WORK INSTRUCTIONS
From the first line of the data below through the line holding "Computed backbone of", write out each line exactly as it stands.

DATA

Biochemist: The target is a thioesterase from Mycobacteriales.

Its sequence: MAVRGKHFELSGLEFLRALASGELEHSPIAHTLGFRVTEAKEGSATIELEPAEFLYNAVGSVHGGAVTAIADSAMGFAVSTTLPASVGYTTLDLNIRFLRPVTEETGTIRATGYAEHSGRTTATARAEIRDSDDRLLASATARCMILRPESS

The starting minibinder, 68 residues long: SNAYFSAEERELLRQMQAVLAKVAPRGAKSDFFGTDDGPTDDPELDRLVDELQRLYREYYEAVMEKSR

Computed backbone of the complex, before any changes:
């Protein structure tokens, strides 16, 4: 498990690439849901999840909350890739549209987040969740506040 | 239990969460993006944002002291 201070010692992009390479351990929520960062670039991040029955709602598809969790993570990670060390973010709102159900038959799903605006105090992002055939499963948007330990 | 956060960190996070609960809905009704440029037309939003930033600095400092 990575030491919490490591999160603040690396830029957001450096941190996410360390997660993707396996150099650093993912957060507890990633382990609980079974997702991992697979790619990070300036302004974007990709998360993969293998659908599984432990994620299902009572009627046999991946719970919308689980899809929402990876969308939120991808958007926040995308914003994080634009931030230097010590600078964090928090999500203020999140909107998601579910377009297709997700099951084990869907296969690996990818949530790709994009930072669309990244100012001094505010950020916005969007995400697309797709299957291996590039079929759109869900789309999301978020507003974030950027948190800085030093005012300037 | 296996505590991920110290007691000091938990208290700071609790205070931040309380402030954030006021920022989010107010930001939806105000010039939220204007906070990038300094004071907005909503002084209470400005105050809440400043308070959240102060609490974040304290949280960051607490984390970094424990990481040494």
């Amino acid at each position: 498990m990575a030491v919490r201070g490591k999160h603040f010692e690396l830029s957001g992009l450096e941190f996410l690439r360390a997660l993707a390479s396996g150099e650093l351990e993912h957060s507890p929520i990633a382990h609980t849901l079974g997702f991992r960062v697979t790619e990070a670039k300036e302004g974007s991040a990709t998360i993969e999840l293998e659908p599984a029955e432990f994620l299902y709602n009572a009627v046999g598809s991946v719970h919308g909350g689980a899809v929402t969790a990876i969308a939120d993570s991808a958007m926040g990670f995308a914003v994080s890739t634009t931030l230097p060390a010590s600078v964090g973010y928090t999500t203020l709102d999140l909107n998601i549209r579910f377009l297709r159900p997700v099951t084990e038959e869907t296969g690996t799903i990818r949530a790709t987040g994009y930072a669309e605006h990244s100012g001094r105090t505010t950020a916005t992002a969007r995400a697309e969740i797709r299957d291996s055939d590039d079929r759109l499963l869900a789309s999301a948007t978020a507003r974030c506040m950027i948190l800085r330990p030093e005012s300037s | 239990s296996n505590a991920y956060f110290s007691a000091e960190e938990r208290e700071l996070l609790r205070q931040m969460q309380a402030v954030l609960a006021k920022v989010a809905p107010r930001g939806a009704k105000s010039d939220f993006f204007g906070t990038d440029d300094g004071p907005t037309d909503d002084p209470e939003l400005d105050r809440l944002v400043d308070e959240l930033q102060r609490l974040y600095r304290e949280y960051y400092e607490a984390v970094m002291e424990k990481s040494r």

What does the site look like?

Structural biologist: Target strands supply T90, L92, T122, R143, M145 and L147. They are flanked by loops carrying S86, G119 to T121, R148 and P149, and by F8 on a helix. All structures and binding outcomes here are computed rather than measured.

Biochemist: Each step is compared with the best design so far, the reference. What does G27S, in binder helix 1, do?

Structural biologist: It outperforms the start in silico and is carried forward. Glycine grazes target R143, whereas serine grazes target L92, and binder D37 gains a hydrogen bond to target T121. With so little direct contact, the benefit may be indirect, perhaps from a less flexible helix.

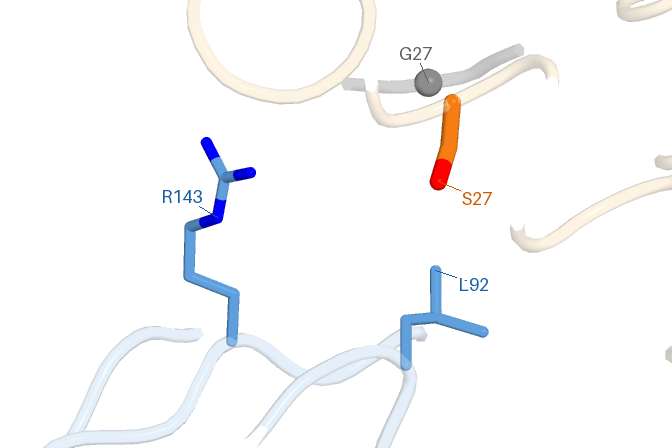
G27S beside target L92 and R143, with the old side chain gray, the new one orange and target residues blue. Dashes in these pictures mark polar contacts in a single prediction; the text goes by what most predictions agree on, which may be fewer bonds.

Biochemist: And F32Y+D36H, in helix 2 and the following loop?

RESPONSE
Biochemist: The target is a thioesterase from Mycobacteriales.

Its sequence: MAVRGKHFELSGLEFLRALASGELEHSPIAHTLGFRVTEAKEGSATIELEPAEFLYNAVGSVHGGAVTAIADSAMGFAVSTTLPASVGYTTLDLNIRFLRPVTEETGTIRATGYAEHSGRTTATARAEIRDSDDRLLASATARCMILRPESS

The starting minibinder, 68 residues long: SNAYFSAEERELLRQMQAVLAKVAPRGAKSDFFGTDDGPTDDPELDRLVDELQRLYREYYEAVMEKSR

Computed backbone of the complex, before any changes:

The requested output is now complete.